Como ya puso de relieve esta Dirección General en Resolución de 26 de mayo de 1998, tales normas imponen la obligación de presentar la declaración a la propia sociedad en situación de unipersonalidad, no a su socio único; es aquélla la obligada a dar publicidad a su carácter unipersonal no sólo a través del Registro Mercantil, sino también en su documentación, correspondencia, etc., como resulta del artículo 13.2 de la Ley de Sociedades de Capital. Es la sociedad la llamada a constatar la unipersonalidad, pues la condición de socio único se pondrá de manifiesto a través del contenido del Libro Registro de Socios que debe llevar la propia sociedad (artículo 104 de la Ley de Sociedades de Capital).

La redacción de la norma reglamentaria parte de la base de que la declaración de unipersonalidad es una declaración autónoma respecto de cualquier acto o negocio, destinada inscribir en el Registro Mercantil el resultado que conste previamente el Libro Registro de Socios. Es esa declaración sobre la unipersonalidad y no la transmisión de participaciones sociales que puede haberla originado lo que es objeto de la inscripción registral. El objeto propio de la inscripción en dicho Registro no son los singulares negocios de transmisión de las participaciones sociales, y la consiguientes titularidades jurídico-reales que se derivan de ellos, sino uno de los datos estructurales básicos de la entidad inscrita, cual es su carácter unipersonal y la identidad del socio único. Los negocios individuales de transmisión de participaciones ni forman parte del título hábil para dicha inscripción (si así fuera deberían acceder al Registro no por simple manifestación del órgano de administración o persona legitimada sino mediante la aportación de los documentos auténticos en los que conste su realización) ni han de ser calificados previamente por el registrador como presupuesto de la inscripción y, por ende, sólo puede exigirse la indicación de aquellos datos que por imperativo de la legislación rectora del Registro Mercantil deban reflejarse en el asiento. El artículo 13.1 de la Ley de Sociedades de Capital sólo exige que se haga constar en la escritura y se inscriba la declaración de la situación de unipersonalidad como consecuencia de haber pasado un único socio a ser propietario de todas las participaciones sociales, con expresión de la identidad del único socio. Y, el artículo 203.2 del Reglamento del Registro Mercantil únicamente exige que se haga constar en la inscripción de la unipersonalidad además de esa identidad del socio único «la fecha y naturaleza del acto o negocio por el que se hubiese producido la adquisición». Es decir, no exige que se hagan constar los demás elementos esenciales del negocio jurídico (cfr. artículo 1.261 del Código Civil), ni su forma, pues dichas circunstancias, como se ha expresado, son ajenas al contenido del Registro Mercantil.

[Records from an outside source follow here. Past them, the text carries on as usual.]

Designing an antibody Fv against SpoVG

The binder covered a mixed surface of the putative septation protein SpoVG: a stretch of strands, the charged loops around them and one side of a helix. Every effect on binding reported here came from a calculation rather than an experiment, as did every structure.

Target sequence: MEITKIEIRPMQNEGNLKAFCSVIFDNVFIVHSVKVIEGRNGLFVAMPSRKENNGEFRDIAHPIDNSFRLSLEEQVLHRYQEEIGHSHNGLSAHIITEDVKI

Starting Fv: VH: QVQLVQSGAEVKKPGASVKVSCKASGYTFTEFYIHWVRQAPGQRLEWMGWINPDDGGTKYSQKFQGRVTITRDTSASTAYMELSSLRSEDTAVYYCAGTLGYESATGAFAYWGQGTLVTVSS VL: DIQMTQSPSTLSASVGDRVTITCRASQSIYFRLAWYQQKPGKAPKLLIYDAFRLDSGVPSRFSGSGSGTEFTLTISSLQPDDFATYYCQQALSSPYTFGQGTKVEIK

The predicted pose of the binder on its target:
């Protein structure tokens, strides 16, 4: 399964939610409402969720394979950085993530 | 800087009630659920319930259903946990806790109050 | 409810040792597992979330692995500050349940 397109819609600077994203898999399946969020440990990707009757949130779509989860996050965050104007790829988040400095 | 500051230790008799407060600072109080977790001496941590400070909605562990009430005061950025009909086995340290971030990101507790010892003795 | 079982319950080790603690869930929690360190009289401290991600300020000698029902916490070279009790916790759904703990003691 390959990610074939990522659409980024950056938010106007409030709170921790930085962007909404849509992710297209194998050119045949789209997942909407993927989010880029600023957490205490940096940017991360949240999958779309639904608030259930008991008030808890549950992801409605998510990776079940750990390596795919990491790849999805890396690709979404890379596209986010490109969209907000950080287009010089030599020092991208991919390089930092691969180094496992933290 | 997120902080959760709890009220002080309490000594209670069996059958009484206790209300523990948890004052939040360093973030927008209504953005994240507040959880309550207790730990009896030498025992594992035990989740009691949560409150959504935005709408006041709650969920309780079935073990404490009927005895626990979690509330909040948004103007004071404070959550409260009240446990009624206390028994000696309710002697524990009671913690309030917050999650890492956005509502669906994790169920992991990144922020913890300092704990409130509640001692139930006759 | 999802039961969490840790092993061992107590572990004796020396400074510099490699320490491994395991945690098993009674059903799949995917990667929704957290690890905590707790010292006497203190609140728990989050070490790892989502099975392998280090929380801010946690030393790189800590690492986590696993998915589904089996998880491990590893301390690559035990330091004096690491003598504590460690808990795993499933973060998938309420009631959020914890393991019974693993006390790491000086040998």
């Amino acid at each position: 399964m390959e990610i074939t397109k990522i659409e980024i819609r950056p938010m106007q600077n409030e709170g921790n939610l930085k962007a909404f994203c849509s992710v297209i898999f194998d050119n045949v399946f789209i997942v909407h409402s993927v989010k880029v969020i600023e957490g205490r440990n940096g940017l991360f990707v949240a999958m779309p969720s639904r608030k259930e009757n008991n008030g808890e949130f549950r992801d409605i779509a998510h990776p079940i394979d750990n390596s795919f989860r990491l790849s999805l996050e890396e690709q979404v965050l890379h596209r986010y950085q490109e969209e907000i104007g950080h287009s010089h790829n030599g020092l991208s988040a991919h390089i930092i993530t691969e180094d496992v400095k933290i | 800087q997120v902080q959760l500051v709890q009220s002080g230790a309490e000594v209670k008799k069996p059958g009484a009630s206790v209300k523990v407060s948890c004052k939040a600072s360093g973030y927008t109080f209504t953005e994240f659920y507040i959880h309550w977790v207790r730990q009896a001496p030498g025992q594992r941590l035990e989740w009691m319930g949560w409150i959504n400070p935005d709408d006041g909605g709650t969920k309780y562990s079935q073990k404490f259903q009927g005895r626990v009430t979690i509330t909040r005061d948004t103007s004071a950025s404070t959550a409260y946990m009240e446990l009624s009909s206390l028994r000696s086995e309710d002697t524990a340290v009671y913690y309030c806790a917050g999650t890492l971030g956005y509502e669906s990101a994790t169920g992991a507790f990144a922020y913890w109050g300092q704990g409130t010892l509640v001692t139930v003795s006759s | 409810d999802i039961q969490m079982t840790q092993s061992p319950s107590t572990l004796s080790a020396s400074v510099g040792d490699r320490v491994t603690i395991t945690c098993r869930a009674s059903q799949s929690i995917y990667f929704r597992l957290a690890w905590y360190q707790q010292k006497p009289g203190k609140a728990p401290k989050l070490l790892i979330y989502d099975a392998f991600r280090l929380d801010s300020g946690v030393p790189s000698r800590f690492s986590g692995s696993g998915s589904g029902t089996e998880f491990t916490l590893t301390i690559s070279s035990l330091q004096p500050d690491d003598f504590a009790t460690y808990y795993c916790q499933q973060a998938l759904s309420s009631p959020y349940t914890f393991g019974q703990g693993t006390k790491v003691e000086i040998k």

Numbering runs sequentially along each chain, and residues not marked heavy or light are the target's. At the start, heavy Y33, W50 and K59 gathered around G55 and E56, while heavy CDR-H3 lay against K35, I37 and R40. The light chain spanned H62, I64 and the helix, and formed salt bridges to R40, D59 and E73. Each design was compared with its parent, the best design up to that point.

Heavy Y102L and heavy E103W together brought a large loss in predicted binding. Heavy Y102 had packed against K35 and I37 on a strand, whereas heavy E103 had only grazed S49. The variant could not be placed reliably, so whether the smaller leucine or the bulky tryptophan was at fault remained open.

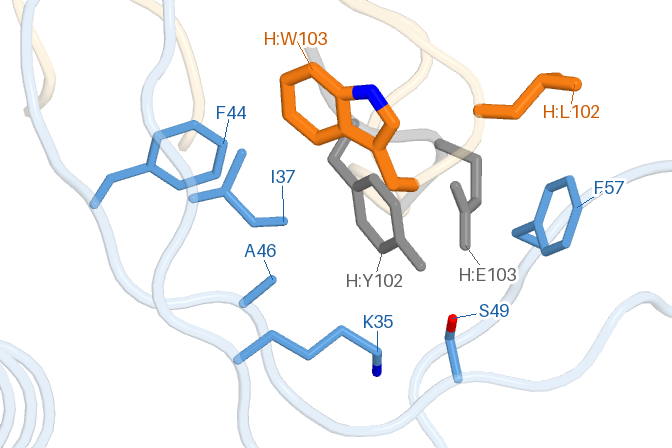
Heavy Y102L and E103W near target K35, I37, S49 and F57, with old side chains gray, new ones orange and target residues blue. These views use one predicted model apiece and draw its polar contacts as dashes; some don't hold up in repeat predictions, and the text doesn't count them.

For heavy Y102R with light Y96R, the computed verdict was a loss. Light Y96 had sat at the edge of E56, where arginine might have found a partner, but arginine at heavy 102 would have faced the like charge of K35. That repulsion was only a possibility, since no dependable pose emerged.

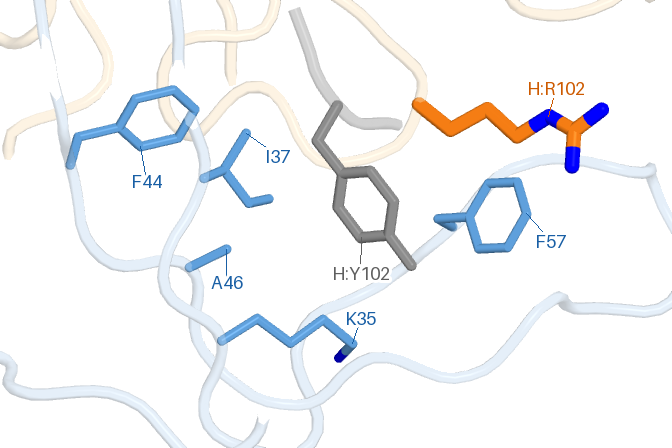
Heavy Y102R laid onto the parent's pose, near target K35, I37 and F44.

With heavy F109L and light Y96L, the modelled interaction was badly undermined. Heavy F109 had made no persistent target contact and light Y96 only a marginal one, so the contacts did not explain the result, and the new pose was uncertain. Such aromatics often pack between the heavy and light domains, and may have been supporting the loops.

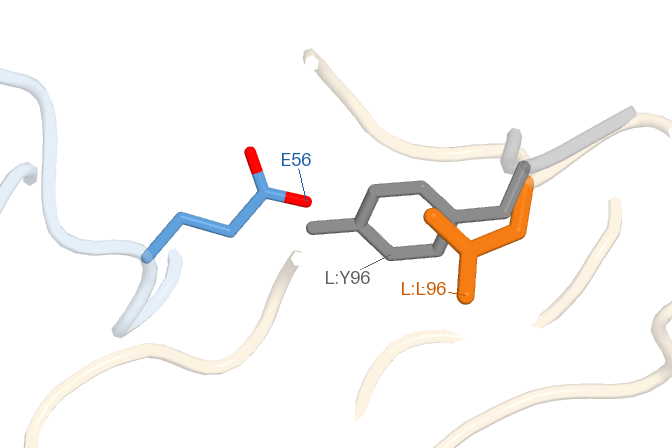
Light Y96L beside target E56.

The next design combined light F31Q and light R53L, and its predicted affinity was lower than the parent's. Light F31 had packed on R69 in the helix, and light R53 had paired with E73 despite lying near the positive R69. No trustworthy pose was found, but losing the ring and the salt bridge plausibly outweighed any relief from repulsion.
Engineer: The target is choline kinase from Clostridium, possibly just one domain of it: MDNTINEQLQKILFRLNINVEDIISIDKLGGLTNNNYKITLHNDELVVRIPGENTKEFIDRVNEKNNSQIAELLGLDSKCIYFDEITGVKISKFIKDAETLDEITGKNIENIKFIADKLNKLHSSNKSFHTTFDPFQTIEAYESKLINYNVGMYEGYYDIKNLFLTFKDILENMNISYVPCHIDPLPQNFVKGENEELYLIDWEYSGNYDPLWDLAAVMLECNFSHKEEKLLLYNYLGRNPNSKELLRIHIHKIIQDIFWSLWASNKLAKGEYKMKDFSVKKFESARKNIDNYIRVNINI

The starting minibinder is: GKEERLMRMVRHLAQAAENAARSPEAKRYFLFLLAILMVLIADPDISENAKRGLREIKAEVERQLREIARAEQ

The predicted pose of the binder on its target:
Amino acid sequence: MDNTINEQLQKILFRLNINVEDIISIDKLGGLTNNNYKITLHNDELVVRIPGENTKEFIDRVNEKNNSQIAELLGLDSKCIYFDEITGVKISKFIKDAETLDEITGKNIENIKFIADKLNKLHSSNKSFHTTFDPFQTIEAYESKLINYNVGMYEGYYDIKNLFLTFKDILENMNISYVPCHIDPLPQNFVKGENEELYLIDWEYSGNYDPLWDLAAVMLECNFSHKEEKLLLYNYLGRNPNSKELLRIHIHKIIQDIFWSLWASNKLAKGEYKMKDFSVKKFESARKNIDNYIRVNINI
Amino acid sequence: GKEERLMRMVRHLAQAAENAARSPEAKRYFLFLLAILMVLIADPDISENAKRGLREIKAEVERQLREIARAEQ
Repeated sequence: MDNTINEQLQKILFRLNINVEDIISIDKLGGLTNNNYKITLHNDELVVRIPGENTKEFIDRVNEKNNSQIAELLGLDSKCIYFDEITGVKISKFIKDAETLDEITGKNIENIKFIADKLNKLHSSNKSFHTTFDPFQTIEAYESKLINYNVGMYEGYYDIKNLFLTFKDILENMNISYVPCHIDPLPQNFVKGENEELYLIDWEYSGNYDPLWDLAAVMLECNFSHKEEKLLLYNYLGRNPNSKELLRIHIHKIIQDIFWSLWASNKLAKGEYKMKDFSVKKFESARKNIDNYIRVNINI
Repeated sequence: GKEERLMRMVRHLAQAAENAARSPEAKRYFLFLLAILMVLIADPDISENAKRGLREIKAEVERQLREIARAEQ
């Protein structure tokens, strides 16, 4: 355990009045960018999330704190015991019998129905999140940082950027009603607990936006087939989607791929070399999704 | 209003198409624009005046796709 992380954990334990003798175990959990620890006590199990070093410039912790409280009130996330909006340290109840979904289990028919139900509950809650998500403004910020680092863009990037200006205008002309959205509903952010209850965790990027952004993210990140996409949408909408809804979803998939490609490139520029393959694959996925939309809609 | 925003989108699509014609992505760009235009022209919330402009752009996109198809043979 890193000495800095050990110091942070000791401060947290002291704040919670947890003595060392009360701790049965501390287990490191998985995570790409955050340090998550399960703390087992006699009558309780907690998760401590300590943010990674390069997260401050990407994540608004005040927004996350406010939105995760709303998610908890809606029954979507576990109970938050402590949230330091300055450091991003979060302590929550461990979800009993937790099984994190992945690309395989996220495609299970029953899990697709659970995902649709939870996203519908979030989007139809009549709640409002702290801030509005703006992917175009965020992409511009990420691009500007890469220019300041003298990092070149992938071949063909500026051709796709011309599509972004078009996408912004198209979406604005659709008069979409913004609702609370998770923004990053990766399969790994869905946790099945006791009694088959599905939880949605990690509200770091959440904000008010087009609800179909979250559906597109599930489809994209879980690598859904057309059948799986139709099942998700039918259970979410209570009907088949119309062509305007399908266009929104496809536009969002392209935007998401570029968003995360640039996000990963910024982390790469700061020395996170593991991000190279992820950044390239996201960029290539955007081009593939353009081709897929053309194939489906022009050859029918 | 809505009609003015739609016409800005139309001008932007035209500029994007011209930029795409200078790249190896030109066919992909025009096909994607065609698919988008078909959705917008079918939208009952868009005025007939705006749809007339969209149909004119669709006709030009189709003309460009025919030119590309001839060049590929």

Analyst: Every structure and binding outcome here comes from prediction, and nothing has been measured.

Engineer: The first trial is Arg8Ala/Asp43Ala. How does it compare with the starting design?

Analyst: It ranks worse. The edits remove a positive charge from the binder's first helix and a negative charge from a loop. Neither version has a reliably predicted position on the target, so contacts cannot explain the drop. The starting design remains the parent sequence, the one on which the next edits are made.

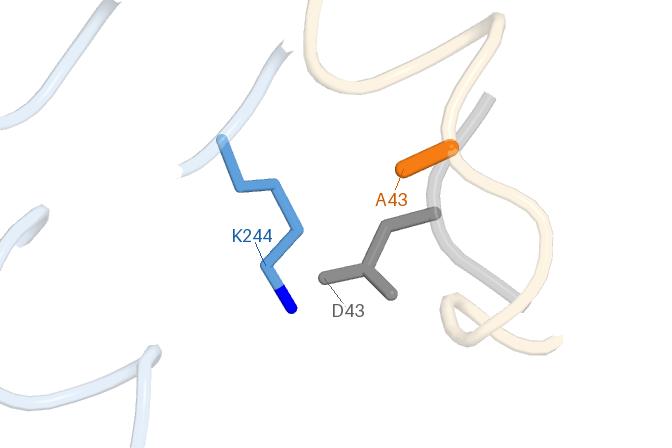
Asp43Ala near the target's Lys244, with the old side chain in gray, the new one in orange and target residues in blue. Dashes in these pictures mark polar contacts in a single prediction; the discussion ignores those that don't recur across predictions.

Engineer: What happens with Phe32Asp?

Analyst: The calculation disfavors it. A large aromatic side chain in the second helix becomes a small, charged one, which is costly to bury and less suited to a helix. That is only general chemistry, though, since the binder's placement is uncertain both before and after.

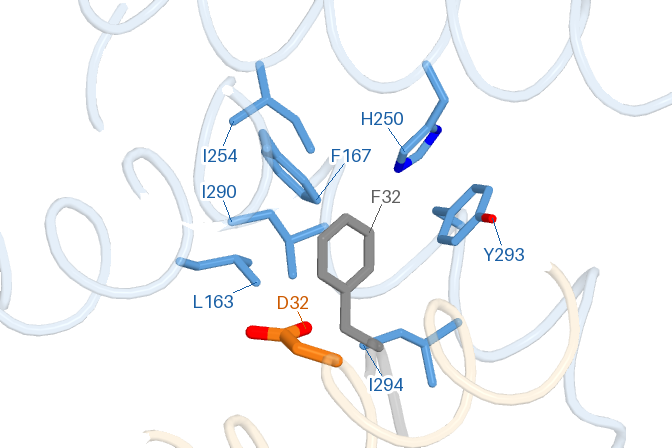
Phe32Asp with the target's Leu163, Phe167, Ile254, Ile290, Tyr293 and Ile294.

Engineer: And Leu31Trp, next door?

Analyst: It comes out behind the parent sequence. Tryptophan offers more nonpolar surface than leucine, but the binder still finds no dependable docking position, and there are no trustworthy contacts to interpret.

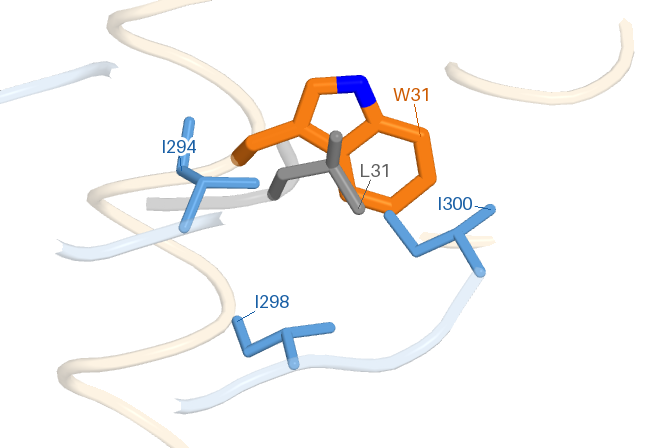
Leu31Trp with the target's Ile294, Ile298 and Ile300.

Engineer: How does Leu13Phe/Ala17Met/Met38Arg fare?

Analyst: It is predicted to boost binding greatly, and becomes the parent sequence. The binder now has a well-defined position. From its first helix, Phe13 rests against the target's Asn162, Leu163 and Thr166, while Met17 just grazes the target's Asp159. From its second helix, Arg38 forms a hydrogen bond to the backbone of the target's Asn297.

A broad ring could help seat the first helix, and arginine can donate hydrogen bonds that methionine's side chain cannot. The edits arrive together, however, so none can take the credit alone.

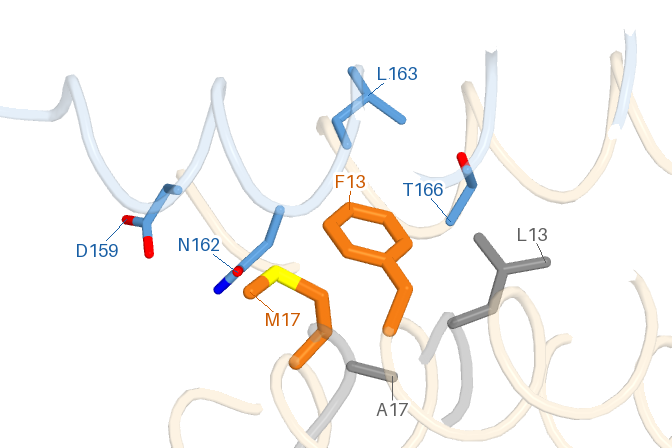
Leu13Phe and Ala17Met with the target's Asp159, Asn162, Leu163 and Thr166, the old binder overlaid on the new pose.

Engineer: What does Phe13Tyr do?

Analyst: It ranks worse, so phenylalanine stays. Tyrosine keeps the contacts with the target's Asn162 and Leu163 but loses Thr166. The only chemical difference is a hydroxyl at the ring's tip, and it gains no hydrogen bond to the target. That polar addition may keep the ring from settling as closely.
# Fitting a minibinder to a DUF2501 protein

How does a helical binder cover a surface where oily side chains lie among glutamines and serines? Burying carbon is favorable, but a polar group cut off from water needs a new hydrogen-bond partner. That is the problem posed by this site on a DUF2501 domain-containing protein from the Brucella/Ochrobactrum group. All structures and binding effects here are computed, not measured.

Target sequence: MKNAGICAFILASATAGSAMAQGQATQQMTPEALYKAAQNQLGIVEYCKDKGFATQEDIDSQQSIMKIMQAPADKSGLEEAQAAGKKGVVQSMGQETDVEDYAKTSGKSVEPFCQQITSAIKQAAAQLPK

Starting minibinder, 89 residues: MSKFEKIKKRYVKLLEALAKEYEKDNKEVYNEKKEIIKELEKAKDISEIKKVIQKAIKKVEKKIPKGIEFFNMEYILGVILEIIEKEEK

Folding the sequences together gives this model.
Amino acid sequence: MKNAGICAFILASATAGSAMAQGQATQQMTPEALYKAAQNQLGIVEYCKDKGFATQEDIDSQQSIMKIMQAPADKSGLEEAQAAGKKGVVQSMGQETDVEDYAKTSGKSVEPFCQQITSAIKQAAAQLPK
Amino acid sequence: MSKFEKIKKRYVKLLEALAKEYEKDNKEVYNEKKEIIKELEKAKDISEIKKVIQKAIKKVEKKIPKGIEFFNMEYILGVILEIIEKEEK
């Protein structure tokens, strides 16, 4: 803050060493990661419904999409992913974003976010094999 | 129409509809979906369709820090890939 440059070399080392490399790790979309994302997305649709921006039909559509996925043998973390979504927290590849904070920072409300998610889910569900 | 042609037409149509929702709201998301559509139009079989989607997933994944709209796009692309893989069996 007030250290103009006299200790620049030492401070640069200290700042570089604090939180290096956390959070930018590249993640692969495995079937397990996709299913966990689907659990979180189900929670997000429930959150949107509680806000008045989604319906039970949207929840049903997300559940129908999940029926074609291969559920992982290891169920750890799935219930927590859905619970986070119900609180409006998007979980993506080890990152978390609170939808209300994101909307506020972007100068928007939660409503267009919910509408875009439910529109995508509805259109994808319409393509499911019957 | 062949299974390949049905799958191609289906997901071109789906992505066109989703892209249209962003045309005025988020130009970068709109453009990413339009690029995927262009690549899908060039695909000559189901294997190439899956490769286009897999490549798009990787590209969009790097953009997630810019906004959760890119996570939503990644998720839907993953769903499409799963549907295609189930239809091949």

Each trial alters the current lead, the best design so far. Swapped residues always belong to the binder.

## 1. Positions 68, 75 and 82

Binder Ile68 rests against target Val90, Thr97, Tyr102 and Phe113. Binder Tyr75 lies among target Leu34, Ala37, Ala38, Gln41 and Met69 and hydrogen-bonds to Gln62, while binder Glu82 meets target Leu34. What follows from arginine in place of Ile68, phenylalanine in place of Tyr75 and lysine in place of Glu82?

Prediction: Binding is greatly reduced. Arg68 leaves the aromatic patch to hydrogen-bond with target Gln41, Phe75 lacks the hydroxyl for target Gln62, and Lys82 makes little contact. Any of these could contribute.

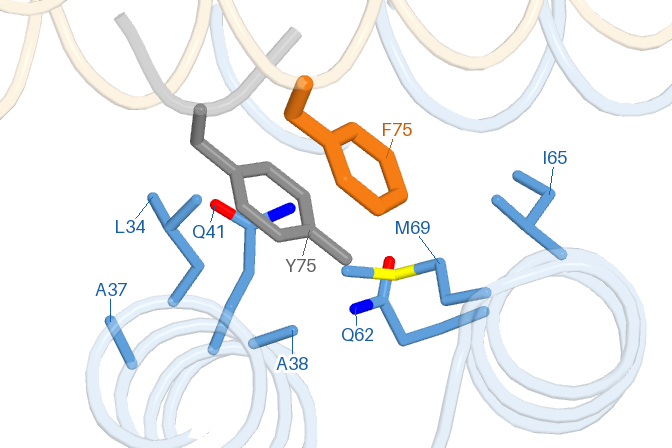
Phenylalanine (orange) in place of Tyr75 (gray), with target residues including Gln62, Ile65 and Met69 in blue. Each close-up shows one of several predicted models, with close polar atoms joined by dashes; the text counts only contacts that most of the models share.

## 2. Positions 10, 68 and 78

Por cuanto antecede, reuniendo la escritura calificada los requisitos exigidos por el artículo 203 del Reglamento de Registro Mercantil, no puede confirmarse la calificación impugnada.

Esta Dirección General ha acordado estimar el recurso interpuesto y revocar la calificación.

Contra esta resolución los legalmente legitimados pueden recurrir mediante demanda ante el Juzgado de lo Mercantil de la provincia donde radica el Registro, en el plazo de dos meses desde su notificación, siendo de aplicación las normas del juicio verbal, conforme a lo establecido en la disposición adicional vigésima cuarta de la Ley 24/2001, 27 de diciembre, y los artículos 325 y 328 de la Ley Hipotecaria.

Madrid, 9 de marzo de 2015.–El Director General de los Registros y del Notariado, Francisco Javier Gómez Gálligo.